Work order -
Below are the entries to retype; reproduce each one exactly.

*** Data ***

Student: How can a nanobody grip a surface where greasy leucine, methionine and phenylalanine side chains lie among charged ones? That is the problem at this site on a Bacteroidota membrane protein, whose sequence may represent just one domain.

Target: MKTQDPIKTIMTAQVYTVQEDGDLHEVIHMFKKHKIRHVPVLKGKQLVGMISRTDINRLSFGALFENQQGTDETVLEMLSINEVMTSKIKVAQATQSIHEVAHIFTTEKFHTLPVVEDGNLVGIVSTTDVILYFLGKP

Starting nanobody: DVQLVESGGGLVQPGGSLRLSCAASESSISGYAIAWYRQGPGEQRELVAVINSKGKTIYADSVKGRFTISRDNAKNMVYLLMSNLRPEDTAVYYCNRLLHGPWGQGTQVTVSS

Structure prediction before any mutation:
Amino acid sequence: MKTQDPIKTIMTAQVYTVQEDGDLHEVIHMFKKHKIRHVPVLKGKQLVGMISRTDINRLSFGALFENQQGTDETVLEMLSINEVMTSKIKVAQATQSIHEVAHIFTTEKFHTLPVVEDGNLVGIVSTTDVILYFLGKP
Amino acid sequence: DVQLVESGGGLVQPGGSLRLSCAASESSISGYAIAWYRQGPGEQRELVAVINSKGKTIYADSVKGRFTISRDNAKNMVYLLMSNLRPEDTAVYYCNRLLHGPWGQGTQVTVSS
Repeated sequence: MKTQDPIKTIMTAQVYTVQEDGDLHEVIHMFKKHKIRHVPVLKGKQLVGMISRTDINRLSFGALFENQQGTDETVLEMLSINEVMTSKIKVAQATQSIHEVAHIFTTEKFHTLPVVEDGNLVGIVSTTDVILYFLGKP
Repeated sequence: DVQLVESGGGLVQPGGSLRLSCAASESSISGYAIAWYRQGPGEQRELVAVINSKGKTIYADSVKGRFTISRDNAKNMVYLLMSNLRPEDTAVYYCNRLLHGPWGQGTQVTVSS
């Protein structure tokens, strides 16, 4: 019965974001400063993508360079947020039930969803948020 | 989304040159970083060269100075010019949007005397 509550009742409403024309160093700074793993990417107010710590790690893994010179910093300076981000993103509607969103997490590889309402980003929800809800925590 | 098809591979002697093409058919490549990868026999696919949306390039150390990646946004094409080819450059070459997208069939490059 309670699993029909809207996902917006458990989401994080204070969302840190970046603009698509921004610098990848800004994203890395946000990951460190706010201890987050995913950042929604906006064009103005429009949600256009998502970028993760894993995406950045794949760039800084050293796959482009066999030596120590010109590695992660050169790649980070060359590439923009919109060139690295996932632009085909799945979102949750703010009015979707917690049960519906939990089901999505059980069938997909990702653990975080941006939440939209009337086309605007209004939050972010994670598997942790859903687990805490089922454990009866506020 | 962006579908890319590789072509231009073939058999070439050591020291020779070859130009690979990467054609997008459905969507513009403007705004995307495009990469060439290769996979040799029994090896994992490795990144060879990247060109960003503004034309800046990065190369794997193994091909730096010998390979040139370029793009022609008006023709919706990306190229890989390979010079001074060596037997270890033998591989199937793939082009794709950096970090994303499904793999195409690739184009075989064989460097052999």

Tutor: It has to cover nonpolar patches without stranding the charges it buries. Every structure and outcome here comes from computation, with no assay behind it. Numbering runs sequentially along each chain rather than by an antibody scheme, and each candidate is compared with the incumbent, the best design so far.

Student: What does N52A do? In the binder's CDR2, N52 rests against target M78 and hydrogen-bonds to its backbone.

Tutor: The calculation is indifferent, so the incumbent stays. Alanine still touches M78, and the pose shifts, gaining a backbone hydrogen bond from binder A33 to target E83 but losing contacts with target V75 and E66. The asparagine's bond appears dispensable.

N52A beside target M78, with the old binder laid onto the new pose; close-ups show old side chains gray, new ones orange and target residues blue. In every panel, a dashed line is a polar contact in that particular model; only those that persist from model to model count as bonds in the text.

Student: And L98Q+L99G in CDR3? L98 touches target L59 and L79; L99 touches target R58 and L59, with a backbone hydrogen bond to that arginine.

*** End of Data ***

Result for this task -
Student: How can a nanobody grip a surface where greasy leucine, methionine and phenylalanine side chains lie among charged ones? That is the problem at this site on a Bacteroidota membrane protein, whose sequence may represent just one domain.

Target: MKTQDPIKTIMTAQVYTVQEDGDLHEVIHMFKKHKIRHVPVLKGKQLVGMISRTDINRLSFGALFENQQGTDETVLEMLSINEVMTSKIKVAQATQSIHEVAHIFTTEKFHTLPVVEDGNLVGIVSTTDVILYFLGKP

Starting nanobody: DVQLVESGGGLVQPGGSLRLSCAASESSISGYAIAWYRQGPGEQRELVAVINSKGKTIYADSVKGRFTISRDNAKNMVYLLMSNLRPEDTAVYYCNRLLHGPWGQGTQVTVSS

Structure prediction before any mutation:
Amino acid sequence: MKTQDPIKTIMTAQVYTVQEDGDLHEVIHMFKKHKIRHVPVLKGKQLVGMISRTDINRLSFGALFENQQGTDETVLEMLSINEVMTSKIKVAQATQSIHEVAHIFTTEKFHTLPVVEDGNLVGIVSTTDVILYFLGKP
Amino acid sequence: DVQLVESGGGLVQPGGSLRLSCAASESSISGYAIAWYRQGPGEQRELVAVINSKGKTIYADSVKGRFTISRDNAKNMVYLLMSNLRPEDTAVYYCNRLLHGPWGQGTQVTVSS
Repeated sequence: MKTQDPIKTIMTAQVYTVQEDGDLHEVIHMFKKHKIRHVPVLKGKQLVGMISRTDINRLSFGALFENQQGTDETVLEMLSINEVMTSKIKVAQATQSIHEVAHIFTTEKFHTLPVVEDGNLVGIVSTTDVILYFLGKP
Repeated sequence: DVQLVESGGGLVQPGGSLRLSCAASESSISGYAIAWYRQGPGEQRELVAVINSKGKTIYADSVKGRFTISRDNAKNMVYLLMSNLRPEDTAVYYCNRLLHGPWGQGTQVTVSS
């Protein structure tokens, strides 16, 4: 019965974001400063993508360079947020039930969803948020 | 989304040159970083060269100075010019949007005397 509550009742409403024309160093700074793993990417107010710590790690893994010179910093300076981000993103509607969103997490590889309402980003929800809800925590 | 098809591979002697093409058919490549990868026999696919949306390039150390990646946004094409080819450059070459997208069939490059 309670699993029909809207996902917006458990989401994080204070969302840190970046603009698509921004610098990848800004994203890395946000990951460190706010201890987050995913950042929604906006064009103005429009949600256009998502970028993760894993995406950045794949760039800084050293796959482009066999030596120590010109590695992660050169790649980070060359590439923009919109060139690295996932632009085909799945979102949750703010009015979707917690049960519906939990089901999505059980069938997909990702653990975080941006939440939209009337086309605007209004939050972010994670598997942790859903687990805490089922454990009866506020 | 962006579908890319590789072509231009073939058999070439050591020291020779070859130009690979990467054609997008459905969507513009403007705004995307495009990469060439290769996979040799029994090896994992490795990144060879990247060109960003503004034309800046990065190369794997193994091909730096010998390979040139370029793009022609008006023709919706990306190229890989390979010079001074060596037997270890033998591989199937793939082009794709950096970090994303499904793999195409690739184009075989064989460097052999």

Tutor: It has to cover nonpolar patches without stranding the charges it buries. Every structure and outcome here comes from computation, with no assay behind it. Numbering runs sequentially along each chain rather than by an antibody scheme, and each candidate is compared with the incumbent, the best design so far.

Student: What does N52A do? In the binder's CDR2, N52 rests against target M78 and hydrogen-bonds to its backbone.

Tutor: The calculation is indifferent, so the incumbent stays. Alanine still touches M78, and the pose shifts, gaining a backbone hydrogen bond from binder A33 to target E83 but losing contacts with target V75 and E66. The asparagine's bond appears dispensable.

N52A beside target M78, with the old binder laid onto the new pose; close-ups show old side chains gray, new ones orange and target residues blue. In every panel, a dashed line is a polar contact in that particular model; only those that persist from model to model count as bonds in the text.

Student: And L98Q+L99G in CDR3? L98 touches target L59 and L79; L99 touches target R58 and L59, with a backbone hydrogen bond to that arginine.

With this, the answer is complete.